Not so long ago I talked about the paper from Smith and colleagues [1] on autism and obstacles to medical [comorbidity] diagnosis and treatment (see here). Aside from the need for professionals to overcome the issue of "a lack of expressive speech" as an impediment to undertaking a thorough medical work-up when presented with a person with autism, an important theme of that paper was the requirement to see beyond autism as being the 'reason' for every single behaviour or issue that affects a person. It's not.

Indeed, the paper by Megan Tudor and colleagues [2] which makes up the material for today's post, adds to that message with their report on pain as being a predictor of sleep problems for some children/young adults with autism. Once again, my thanks go to Natasa for providing the full-text version of the paper for my blogging consumption (yum!).

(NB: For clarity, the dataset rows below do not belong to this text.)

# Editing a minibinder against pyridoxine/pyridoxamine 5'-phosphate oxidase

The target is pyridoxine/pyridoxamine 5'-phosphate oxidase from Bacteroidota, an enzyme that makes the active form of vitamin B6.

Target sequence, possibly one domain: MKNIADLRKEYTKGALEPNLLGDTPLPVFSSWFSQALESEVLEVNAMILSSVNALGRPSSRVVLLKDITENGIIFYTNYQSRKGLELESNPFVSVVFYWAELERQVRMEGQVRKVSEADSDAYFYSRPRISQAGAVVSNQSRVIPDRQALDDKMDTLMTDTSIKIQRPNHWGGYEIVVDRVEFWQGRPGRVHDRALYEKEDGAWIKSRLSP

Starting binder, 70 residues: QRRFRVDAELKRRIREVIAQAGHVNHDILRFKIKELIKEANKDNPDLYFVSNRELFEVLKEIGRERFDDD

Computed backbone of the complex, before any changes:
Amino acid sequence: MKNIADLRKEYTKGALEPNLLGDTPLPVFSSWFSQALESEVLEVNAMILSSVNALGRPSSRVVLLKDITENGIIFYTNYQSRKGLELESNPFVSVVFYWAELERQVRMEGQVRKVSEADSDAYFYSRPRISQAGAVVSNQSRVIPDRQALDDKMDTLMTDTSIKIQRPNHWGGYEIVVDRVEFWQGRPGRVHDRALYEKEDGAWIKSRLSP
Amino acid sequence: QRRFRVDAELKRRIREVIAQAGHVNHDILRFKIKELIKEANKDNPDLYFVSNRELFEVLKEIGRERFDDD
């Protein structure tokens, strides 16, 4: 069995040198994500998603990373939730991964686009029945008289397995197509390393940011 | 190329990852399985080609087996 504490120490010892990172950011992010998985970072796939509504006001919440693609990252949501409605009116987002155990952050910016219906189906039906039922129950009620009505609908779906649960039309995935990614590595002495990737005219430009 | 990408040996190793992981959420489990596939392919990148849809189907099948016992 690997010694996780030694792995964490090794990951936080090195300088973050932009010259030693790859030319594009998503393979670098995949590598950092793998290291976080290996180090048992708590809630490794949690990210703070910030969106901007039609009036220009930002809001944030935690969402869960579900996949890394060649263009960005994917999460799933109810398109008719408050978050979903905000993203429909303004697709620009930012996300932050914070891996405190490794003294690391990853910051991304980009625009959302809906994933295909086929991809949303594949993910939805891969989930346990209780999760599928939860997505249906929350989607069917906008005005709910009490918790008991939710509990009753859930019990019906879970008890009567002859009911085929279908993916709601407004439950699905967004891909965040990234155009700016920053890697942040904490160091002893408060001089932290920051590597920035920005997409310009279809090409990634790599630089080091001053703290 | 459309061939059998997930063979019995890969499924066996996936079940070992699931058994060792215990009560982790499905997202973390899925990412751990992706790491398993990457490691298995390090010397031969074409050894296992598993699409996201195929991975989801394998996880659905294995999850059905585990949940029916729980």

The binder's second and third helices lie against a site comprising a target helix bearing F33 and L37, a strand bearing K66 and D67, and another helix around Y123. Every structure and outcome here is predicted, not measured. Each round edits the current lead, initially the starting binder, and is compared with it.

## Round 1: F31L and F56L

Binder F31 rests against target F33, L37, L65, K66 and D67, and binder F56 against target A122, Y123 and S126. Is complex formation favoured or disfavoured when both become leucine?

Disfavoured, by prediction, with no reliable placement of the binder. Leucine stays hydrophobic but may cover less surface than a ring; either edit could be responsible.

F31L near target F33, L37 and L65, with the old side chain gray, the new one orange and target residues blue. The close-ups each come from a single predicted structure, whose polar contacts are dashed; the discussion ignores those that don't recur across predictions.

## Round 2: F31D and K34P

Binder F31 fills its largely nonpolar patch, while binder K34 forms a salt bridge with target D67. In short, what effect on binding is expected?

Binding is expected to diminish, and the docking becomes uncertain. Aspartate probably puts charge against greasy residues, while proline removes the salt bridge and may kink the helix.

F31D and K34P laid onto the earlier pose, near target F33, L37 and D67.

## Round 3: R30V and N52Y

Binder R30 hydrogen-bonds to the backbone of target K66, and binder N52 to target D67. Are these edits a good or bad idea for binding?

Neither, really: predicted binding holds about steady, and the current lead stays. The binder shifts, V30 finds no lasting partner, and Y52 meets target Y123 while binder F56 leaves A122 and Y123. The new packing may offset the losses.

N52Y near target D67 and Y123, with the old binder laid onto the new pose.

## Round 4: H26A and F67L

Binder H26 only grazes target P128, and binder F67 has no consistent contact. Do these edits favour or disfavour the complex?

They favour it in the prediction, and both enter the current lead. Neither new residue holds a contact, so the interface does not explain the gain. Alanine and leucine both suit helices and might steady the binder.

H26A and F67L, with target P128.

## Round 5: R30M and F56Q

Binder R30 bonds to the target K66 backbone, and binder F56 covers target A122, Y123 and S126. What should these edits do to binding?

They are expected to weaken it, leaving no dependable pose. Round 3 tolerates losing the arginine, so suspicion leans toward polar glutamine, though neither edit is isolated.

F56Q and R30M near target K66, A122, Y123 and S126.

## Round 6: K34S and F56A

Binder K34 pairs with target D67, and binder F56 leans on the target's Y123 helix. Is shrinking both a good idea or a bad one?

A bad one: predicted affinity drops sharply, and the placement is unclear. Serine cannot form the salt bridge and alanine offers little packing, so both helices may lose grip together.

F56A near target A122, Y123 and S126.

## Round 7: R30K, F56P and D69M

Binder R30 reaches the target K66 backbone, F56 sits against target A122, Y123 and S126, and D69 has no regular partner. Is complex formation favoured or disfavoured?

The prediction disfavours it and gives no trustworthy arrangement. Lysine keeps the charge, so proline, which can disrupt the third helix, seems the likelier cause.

The long-and-short of the Tudor paper was as follows:

  • Take two issues which have cropped up in the autism research literature more than once - sleeping issues and pain - and aim to examine "pain-related behaviors as a predictor of sleep problems in youth with parent-reported ASD using standardized parent-report measurement of both variables".
  • Mothers of a sample of 62 children/young adults drawn from a larger study [3] [note to authors, your date is wrong for this reference] were questioned using several measures including the NCCPC-R (see here) and the CSHQ [4] (open-access) looking at pain and sleep respectively. I should also note that questionnaires were completed on-line and participants received a financial incentive to complete [a large chunk of] questionnaires.
  • Results: parent-reported participant pain levels according to NCCPC-R scores "was high compared to normative information for this measure". Sleep issues were similarly elevated in the sample, particularly parasomnias. The discussion notes that pain scores were gathered across a slightly different timespan to the normative data (1 week retrospective report for the study vs. 2-hour observation period for the normative data) so one perhaps need to be a little cautious about this.
  • Some regression analysis for scores on the two instruments revealed some potentially important results. So higher pain scores "predicted higher scores on CSHQ Total Sleep Disturbance" although with an R-squared value of 0.22 this is not necessarily a straight-forward connection. 
  • Specific sleep problems including sleep duration, parasomnias and sleep-disorder breathing were also reported as being accompanied by a previous weeks pain-related behaviours and may well have had some very individual behaviours linked to them e.g. "problems with sleep duration were predicted by social communication of pain, such as comfort-seeking and being difficult to pacify" and "Parasomnias were predicted by facial communication of pain, such as grimacing or brow furrowing".
  • The authors conclude that whilst there is more to do in this area of investigation (including the important use of control groups) their results should serve as a marker for healthcare professionals when dealing with children with autism who also present with sleeping issues. To quote: "how pain and sleep problems relate to one another and may affect children's daytime functioning...". This may have some far-reaching effects in terms of how sleep issues are traditionally managed when it comes to autism and other developmental disorders.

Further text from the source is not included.